» **PROBLEM STATEMENT**: The answer must be every line of the records below that contains the word "reached".

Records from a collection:
-- Opening Marker --
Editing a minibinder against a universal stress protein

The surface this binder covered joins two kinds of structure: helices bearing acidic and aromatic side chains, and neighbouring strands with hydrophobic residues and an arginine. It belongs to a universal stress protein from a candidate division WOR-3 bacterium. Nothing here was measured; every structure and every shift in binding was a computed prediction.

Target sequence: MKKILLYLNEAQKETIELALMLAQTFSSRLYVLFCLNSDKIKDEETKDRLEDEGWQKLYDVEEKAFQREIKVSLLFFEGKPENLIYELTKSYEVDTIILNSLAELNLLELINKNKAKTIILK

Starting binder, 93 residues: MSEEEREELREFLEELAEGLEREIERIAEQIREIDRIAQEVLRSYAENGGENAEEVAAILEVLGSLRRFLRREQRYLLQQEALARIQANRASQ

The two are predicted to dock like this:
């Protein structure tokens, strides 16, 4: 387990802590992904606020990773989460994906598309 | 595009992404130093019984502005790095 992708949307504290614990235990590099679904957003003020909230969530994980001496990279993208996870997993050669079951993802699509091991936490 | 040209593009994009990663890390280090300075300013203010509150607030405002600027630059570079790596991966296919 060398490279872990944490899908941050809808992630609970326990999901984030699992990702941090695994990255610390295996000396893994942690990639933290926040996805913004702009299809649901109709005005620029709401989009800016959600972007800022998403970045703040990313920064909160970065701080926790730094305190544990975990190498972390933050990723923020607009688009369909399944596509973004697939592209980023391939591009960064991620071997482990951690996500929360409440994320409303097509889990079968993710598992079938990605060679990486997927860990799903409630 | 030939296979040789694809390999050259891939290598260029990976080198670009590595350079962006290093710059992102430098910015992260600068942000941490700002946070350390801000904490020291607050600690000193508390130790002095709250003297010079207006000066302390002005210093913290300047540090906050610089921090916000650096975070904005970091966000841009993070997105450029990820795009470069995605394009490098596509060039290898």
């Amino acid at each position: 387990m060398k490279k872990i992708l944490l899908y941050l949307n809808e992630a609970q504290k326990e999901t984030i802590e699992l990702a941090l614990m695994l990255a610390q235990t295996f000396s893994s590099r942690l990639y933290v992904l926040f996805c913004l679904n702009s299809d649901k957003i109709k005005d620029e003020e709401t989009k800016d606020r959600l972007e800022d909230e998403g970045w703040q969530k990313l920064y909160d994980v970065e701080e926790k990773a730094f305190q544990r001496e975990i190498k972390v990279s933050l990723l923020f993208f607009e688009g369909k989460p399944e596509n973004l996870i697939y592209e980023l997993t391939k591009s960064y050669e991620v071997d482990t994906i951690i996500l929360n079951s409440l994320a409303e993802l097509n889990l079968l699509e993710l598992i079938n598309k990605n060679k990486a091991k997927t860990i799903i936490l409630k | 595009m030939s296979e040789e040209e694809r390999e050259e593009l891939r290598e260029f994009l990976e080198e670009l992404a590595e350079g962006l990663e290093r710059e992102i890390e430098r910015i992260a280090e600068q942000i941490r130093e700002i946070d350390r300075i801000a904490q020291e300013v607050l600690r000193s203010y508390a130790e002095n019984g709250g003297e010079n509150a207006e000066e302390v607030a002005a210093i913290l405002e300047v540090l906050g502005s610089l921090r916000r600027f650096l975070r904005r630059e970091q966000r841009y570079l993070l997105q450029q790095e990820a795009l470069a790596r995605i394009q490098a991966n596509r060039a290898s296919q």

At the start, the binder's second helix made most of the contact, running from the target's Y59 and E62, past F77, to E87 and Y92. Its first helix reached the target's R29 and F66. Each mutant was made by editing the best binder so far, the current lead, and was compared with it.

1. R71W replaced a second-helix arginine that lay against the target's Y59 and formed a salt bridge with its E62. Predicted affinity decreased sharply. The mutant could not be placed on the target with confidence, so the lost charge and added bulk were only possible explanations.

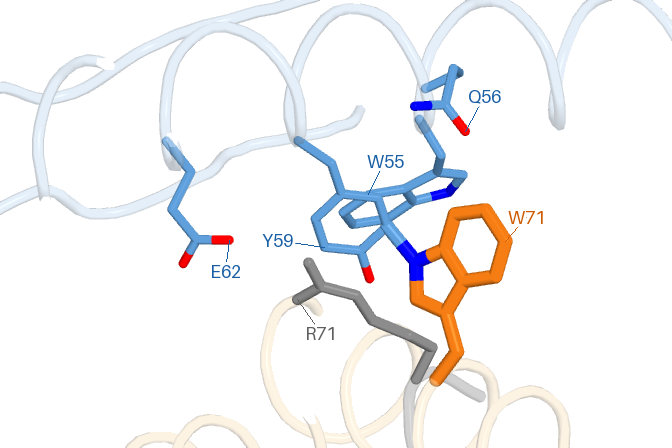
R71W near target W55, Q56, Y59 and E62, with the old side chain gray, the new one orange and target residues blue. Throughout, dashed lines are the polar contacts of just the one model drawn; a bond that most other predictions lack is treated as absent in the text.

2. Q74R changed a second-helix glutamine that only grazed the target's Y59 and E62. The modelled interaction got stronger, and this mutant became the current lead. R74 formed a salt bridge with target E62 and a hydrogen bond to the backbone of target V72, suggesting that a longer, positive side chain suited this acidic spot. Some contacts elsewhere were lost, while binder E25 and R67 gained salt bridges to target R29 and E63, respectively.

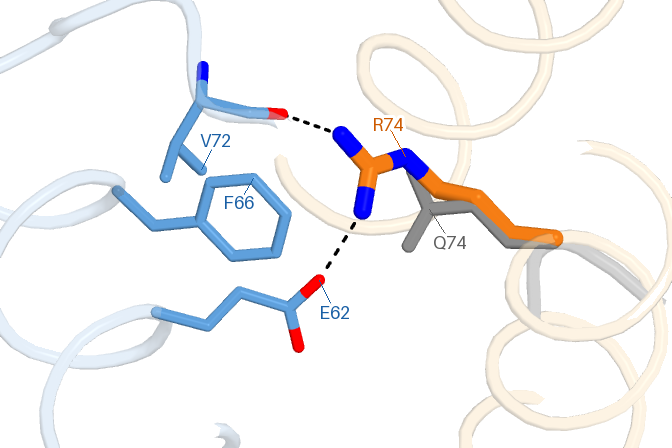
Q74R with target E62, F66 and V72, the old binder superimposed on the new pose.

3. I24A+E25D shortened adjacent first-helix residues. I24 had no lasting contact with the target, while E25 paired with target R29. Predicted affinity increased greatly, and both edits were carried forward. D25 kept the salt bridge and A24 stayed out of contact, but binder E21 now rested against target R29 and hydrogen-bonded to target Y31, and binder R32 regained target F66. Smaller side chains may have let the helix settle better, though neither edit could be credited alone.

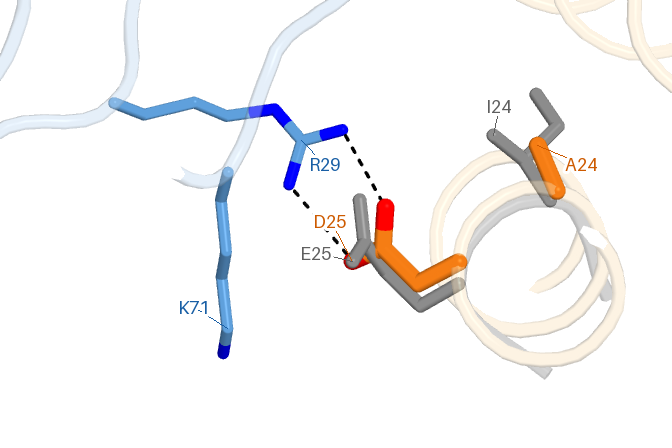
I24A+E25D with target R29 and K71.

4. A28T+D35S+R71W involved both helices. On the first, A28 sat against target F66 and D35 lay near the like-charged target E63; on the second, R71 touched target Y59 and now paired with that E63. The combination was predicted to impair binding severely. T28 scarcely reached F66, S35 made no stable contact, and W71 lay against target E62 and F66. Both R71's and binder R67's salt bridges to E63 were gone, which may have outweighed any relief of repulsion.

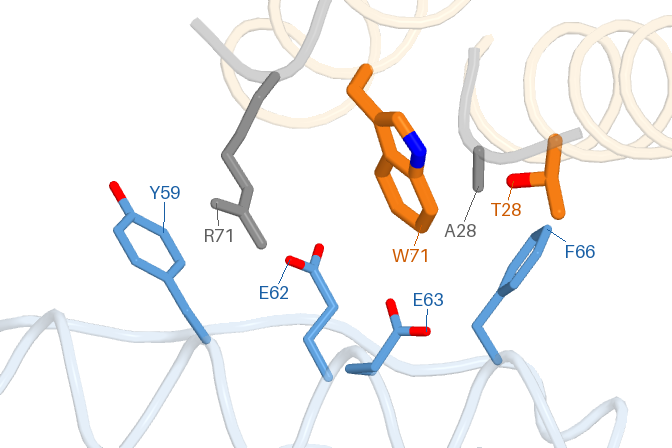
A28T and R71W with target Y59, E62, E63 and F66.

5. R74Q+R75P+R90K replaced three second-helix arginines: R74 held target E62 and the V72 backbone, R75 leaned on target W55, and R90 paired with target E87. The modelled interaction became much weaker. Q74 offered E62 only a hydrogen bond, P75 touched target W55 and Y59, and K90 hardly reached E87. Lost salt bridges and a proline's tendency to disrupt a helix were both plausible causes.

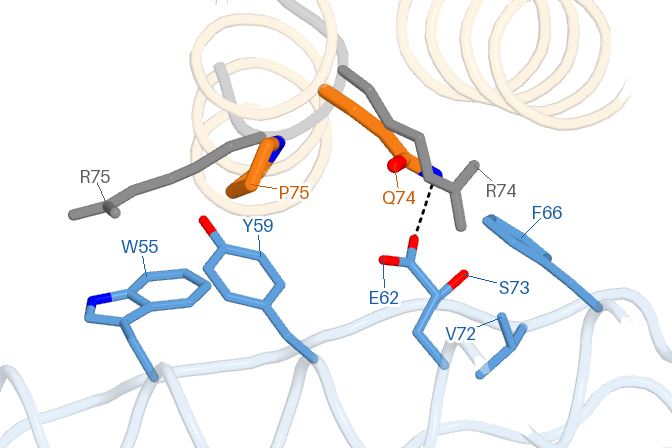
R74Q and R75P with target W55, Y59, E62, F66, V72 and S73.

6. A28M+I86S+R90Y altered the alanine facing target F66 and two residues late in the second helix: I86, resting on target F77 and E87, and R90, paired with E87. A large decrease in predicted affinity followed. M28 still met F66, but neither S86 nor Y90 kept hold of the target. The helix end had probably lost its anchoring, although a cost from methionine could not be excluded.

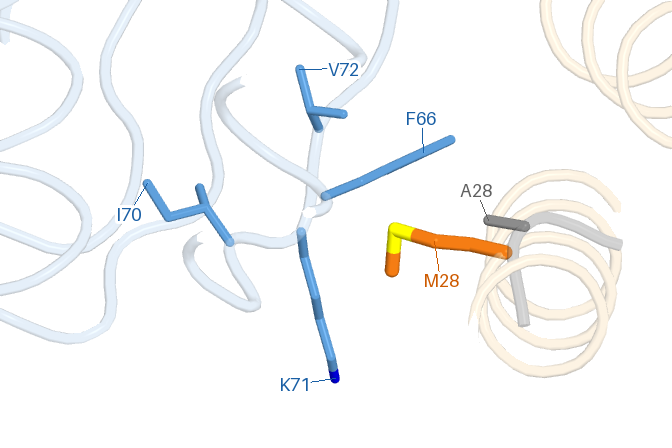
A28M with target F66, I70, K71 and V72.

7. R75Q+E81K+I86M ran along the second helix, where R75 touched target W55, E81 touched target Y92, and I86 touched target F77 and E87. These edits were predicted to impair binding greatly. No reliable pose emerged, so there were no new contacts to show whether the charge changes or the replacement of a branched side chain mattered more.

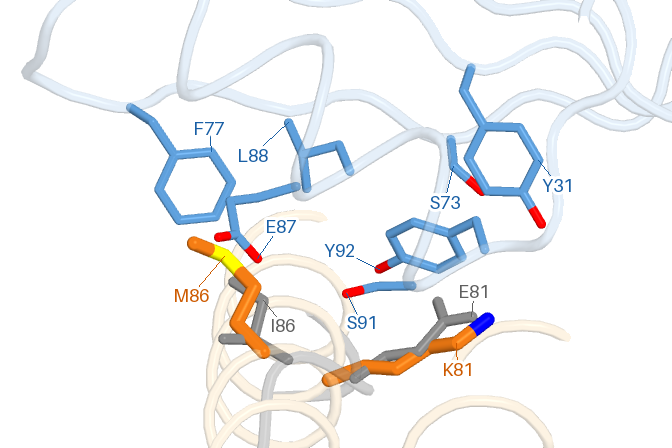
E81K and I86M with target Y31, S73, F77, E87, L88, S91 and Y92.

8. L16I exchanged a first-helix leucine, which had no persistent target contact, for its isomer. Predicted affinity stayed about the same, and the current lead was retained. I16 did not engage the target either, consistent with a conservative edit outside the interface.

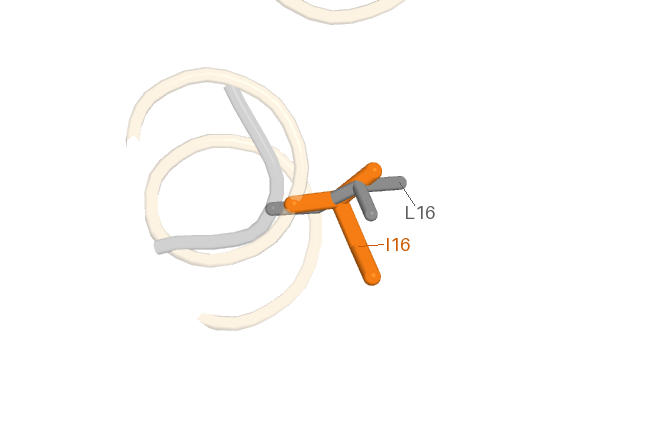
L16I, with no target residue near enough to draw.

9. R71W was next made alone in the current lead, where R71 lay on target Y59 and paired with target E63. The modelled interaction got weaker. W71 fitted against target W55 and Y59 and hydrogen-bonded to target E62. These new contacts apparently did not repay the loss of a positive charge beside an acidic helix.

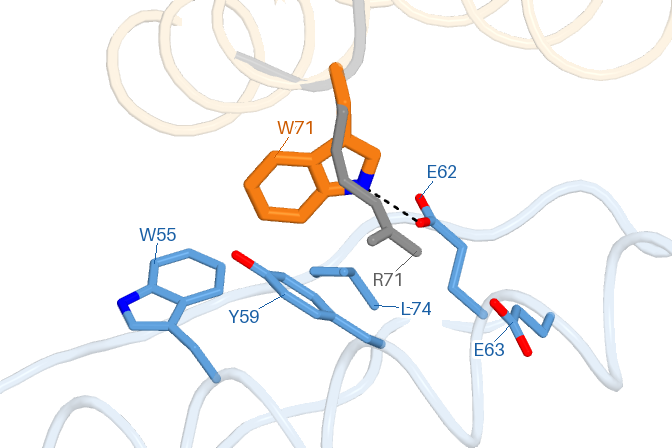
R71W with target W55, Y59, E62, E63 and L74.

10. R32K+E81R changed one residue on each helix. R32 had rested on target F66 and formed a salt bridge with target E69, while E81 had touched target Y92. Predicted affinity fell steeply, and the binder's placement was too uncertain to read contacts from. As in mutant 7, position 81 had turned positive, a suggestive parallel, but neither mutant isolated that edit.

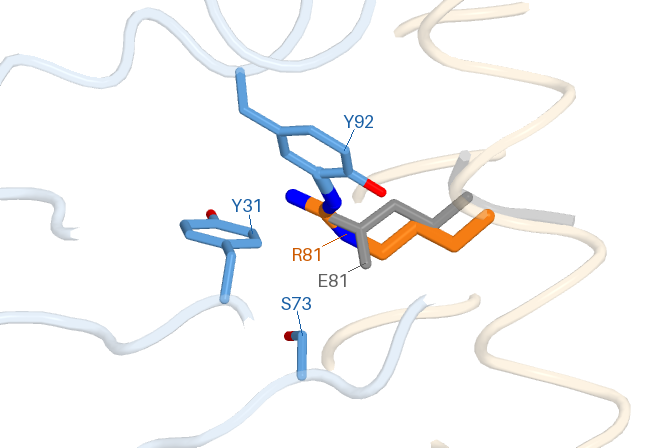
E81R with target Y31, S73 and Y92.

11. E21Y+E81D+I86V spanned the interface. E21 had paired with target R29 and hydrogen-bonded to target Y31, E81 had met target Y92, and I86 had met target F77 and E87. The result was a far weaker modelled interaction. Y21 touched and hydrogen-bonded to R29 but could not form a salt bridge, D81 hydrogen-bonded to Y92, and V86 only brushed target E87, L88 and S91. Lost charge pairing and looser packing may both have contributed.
-- Closing Marker --
» **ANSWER TO THE PROBLEM**:
At the start, the binder's second helix made most of the contact, running from the target's Y59 and E62, past F77, to E87 and Y92. Its first helix reached the target's R29 and F66. Each mutant was made by editing the best binder so far, the current lead, and was compared with it.
4. A28T+D35S+R71W involved both helices. On the first, A28 sat against target F66 and D35 lay near the like-charged target E63; on the second, R71 touched target Y59 and now paired with that E63. The combination was predicted to impair binding severely. T28 scarcely reached F66, S35 made no stable contact, and W71 lay against target E62 and F66. Both R71's and binder R67's salt bridges to E63 were gone, which may have outweighed any relief of repulsion.
5. R74Q+R75P+R90K replaced three second-helix arginines: R74 held target E62 and the V72 backbone, R75 leaned on target W55, and R90 paired with target E87. The modelled interaction became much weaker. Q74 offered E62 only a hydrogen bond, P75 touched target W55 and Y59, and K90 hardly reached E87. Lost salt bridges and a proline's tendency to disrupt a helix were both plausible causes.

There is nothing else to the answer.